Task instructions | Nothing but the lines from the start of the records through the line that contains "Structure prediction before" is to be copied, and each is to be copied exactly.

Extracted entries |
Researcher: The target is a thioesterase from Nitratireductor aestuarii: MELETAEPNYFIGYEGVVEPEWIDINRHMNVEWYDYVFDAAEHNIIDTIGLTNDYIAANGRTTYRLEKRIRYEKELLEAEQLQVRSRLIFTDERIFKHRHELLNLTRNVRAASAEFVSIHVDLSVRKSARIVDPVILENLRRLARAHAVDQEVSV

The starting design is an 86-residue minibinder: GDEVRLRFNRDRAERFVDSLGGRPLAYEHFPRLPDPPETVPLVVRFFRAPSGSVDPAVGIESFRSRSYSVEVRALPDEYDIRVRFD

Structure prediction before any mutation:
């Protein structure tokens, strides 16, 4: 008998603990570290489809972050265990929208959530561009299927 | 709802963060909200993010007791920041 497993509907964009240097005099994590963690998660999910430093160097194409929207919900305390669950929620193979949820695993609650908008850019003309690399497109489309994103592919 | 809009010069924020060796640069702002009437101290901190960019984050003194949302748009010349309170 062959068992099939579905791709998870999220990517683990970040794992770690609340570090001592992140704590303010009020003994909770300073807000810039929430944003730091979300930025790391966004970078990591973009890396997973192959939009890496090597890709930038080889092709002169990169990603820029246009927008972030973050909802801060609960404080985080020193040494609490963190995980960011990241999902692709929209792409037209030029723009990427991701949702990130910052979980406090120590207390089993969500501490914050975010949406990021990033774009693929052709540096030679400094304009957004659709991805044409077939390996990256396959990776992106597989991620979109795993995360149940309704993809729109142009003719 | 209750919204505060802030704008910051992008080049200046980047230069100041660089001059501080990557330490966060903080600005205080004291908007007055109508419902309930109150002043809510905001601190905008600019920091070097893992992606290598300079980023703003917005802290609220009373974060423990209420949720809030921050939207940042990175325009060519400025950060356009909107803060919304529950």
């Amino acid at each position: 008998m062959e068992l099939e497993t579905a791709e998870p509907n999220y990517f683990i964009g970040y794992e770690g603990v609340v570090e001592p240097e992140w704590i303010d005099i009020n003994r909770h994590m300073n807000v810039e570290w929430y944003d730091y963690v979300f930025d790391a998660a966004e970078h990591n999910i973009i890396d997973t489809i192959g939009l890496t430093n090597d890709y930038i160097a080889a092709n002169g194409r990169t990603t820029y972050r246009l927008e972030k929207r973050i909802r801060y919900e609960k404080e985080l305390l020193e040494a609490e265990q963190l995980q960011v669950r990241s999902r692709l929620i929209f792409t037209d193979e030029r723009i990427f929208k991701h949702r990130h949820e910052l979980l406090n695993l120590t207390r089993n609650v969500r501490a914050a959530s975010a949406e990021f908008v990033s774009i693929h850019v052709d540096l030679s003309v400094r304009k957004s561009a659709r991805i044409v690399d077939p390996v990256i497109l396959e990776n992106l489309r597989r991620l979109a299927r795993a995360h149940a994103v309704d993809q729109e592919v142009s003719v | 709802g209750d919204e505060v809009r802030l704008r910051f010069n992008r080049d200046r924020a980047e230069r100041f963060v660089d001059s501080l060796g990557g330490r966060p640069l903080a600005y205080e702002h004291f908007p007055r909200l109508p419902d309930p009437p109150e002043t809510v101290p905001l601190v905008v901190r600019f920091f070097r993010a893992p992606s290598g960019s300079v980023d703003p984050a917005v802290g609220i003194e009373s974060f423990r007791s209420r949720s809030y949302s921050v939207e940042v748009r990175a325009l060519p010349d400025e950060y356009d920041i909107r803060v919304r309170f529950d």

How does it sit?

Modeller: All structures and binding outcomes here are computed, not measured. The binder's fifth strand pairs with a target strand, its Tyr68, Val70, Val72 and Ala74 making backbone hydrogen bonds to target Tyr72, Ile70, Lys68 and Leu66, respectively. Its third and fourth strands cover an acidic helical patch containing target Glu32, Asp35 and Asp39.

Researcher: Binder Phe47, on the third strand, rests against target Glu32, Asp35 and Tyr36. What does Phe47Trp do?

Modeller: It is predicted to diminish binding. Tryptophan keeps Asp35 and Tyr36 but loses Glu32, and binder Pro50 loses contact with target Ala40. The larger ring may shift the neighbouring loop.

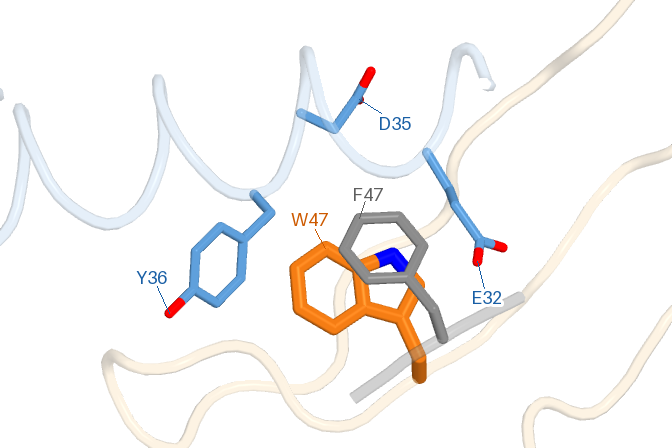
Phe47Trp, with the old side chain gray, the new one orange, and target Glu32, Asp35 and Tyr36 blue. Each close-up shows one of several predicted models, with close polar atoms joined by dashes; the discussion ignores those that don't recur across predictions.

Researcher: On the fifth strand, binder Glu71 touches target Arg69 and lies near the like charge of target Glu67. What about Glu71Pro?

Answer to the problem |
Researcher: The target is a thioesterase from Nitratireductor aestuarii: MELETAEPNYFIGYEGVVEPEWIDINRHMNVEWYDYVFDAAEHNIIDTIGLTNDYIAANGRTTYRLEKRIRYEKELLEAEQLQVRSRLIFTDERIFKHRHELLNLTRNVRAASAEFVSIHVDLSVRKSARIVDPVILENLRRLARAHAVDQEVSV

The starting design is an 86-residue minibinder: GDEVRLRFNRDRAERFVDSLGGRPLAYEHFPRLPDPPETVPLVVRFFRAPSGSVDPAVGIESFRSRSYSVEVRALPDEYDIRVRFD

Structure prediction before any mutation:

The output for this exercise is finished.